We are facing a difficult situation as far as the medium term is concerned, with public debt. I think the EC is right when it is inviting certain member states to put in place proper budgetary consolidation and structural reforms. I’m not a fan of austerity policies, I think it’s overstretching and has led some countries such as Greece into awful domestic situations, but we need to be more serious when it comes to financial consolidation.
Hans Stoter: We have a number of systemic challenges in Europe. We could end up with extremely low interest rates for a very long time, which puts a lot of pressure on our clients - most would really welcome a more normal interest rate environment. If we could even get to 2% that would be fantastic compared to what we have today, but it not something we are leaning towards in the current situation.
Chris Iggo: China has just signed a trade agreement with other Asian partners. Given the new US administration and what’s happening in Europe what might China’s priorities be on the global stage?
Aidan Yao, Senior Economist and Asian Fixed Income Product Specialist: I don’t think that signing the Regional Comprehensive Economic Partnership (RCEP) is any threat to the Sino-European relationship. The two sides are in the final stage of negotiating the Sino-EU Bilateral Investment Treaty, which will further integrate the two economies. The RCEP is a high standard agreement that will force China to open up its market, increase accessibility, and align some of its standards to international norms.

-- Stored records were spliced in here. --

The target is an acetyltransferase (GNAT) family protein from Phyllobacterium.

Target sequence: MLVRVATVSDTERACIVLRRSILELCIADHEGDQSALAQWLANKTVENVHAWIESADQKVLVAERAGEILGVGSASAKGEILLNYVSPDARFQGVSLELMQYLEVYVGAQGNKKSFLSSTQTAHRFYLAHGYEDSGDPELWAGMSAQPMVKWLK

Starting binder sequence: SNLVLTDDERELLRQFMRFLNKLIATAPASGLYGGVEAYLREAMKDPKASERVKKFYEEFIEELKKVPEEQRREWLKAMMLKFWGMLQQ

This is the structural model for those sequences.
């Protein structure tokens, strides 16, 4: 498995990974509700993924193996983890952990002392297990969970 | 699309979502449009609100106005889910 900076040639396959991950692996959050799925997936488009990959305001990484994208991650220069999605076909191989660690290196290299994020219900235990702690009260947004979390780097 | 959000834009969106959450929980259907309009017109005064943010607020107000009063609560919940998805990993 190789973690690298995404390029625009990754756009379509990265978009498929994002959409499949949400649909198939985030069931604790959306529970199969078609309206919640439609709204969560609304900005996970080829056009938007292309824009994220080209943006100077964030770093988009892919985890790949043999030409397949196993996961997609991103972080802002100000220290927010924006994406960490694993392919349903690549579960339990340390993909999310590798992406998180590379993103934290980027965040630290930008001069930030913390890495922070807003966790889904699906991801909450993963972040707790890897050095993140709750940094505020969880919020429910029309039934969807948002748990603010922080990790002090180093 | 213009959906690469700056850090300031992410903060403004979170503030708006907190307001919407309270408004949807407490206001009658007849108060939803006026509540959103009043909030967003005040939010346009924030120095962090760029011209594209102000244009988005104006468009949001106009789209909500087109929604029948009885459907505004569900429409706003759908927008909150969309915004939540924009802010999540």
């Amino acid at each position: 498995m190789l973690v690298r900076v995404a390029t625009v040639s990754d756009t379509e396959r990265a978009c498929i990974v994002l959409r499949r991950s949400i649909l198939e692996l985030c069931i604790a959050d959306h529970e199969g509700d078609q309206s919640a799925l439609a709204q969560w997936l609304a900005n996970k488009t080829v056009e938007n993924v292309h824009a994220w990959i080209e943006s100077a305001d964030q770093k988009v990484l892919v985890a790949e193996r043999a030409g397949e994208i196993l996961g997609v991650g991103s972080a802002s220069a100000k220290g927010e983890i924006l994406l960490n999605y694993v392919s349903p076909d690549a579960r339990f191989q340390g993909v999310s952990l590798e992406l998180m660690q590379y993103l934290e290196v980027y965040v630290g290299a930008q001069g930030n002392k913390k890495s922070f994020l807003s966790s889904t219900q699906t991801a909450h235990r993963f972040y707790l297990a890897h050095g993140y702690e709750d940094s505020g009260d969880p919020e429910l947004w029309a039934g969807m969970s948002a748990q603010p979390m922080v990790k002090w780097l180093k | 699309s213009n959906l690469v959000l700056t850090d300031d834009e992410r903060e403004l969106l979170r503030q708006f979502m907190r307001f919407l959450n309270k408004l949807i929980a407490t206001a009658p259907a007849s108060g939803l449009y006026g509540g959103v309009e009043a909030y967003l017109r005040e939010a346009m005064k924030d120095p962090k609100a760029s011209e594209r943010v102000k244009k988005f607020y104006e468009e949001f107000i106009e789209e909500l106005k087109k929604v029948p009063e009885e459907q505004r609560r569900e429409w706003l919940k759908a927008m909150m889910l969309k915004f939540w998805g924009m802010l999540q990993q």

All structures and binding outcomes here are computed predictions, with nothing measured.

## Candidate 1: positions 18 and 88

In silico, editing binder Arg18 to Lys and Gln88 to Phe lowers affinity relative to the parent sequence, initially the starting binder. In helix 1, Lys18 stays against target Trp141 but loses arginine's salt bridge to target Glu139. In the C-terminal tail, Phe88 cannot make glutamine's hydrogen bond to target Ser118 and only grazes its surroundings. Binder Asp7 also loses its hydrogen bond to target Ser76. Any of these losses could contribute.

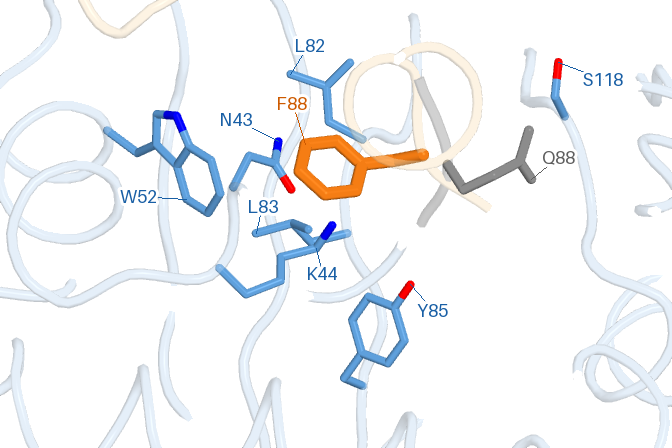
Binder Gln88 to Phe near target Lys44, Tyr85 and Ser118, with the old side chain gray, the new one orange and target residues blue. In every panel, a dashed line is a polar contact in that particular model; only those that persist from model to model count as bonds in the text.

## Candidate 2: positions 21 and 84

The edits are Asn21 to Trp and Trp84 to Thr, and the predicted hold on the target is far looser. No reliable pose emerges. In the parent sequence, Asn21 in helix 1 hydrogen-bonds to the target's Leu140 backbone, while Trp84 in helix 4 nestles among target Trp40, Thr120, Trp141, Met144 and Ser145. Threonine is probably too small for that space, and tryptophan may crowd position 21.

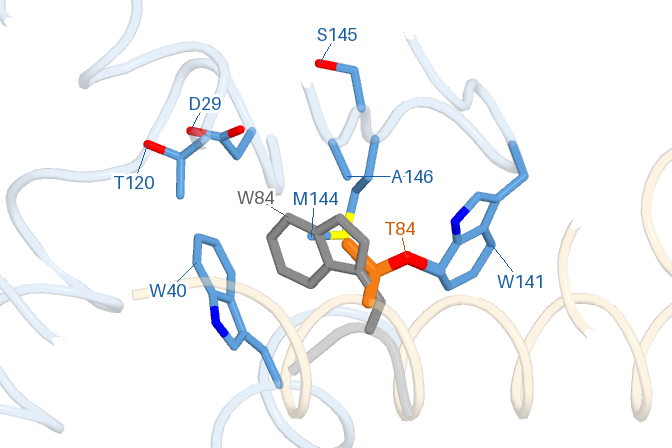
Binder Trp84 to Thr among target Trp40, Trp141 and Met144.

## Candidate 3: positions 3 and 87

In terms of priorities for China, the current five-year plan and the longer-term plan ending 2035 have four objectives. First, achieving more self-subsistence in terms of core technology and vital supply chains, mainly as a result of the changing external environment. Second, extracting more domestic growth through upgrading consumption and urbanisation. Third, further cleaning up the environment with its new carbon neutral target. And fourth, China wants to continue to open up and achieve high-quality interaction with the rest of the world, particularly in areas of financial market integration. That should present a potentially big opportunity for global investors.

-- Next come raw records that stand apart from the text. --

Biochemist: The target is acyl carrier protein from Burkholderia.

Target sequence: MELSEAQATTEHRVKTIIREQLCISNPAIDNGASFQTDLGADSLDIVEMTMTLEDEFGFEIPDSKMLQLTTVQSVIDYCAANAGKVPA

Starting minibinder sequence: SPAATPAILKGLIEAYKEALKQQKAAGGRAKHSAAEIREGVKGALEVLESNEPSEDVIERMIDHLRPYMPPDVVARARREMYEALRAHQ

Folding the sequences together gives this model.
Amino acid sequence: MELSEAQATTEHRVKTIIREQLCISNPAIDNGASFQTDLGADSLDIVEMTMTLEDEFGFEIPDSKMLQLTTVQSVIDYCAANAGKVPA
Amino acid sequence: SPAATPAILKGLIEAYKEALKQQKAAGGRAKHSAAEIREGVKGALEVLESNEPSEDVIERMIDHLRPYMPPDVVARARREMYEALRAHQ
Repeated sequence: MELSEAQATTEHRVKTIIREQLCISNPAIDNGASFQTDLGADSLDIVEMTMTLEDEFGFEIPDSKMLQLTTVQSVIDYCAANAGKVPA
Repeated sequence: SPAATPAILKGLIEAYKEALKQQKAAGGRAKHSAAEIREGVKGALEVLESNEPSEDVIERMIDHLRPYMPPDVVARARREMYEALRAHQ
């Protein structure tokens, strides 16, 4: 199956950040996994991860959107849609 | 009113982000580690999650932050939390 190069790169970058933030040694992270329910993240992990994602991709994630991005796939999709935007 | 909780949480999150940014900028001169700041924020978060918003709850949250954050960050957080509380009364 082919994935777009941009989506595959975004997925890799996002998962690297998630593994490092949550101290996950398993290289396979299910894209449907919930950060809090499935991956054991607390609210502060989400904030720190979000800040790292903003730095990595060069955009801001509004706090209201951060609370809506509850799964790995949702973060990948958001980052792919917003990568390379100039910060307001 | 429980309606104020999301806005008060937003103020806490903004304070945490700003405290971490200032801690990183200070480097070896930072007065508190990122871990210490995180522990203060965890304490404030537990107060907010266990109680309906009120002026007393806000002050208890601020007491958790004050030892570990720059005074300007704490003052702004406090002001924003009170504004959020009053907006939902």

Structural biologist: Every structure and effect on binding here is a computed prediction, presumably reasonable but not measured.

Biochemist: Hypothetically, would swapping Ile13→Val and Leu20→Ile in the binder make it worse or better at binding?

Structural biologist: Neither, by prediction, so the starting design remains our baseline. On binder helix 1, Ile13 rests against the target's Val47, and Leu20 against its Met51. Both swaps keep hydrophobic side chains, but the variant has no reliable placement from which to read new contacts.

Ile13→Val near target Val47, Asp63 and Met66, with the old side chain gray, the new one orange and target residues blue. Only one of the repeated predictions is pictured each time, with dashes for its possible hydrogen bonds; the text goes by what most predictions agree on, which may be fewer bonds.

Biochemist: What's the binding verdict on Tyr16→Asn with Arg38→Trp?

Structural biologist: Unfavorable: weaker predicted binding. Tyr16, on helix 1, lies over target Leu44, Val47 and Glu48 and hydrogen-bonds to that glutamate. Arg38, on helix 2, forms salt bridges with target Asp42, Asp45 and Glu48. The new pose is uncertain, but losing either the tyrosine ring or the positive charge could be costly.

Chris Iggo: Do you think governments are doing enough to lead the private sector in meeting the Paris Agreement climate objectives, and is the private sector doing enough to support governments?
Hans Stoter: In terms of the order and urgency that issues are addressed by policy makers, the current health crisis must be number one, and immediately following that the economic crisis or recession recovery - and the social crisis that goes with it, as people are impacted because of COVID-19.
But the climate and biodiversity crises need to be addressed as well, though it is a challenge for policymakers to do all three of these things at the same time. We as asset managers and owners are ready to do our piece to support the financing of the needed transition and engage with our investee companies, so they can make important changes. But I think we could have a bit more help from policymakers.
Jean-Claude Juncker: I couldn’t more agree with what you are saying. After the end of the pandemic the climate crisis will still be there, and even during our dealings with the pandemic crisis, we should not forget that the climate crisis is still here. We have to focus our attention on carbon neutrality for the coming decades. I think that public budgets need to support the efforts made by private companies to fight the climate crisis and we have to combine our efforts from the public policymaker side and on the private company side. The pandemic is a moment in our short-term history, and climate change is a major threat for the future of humankind.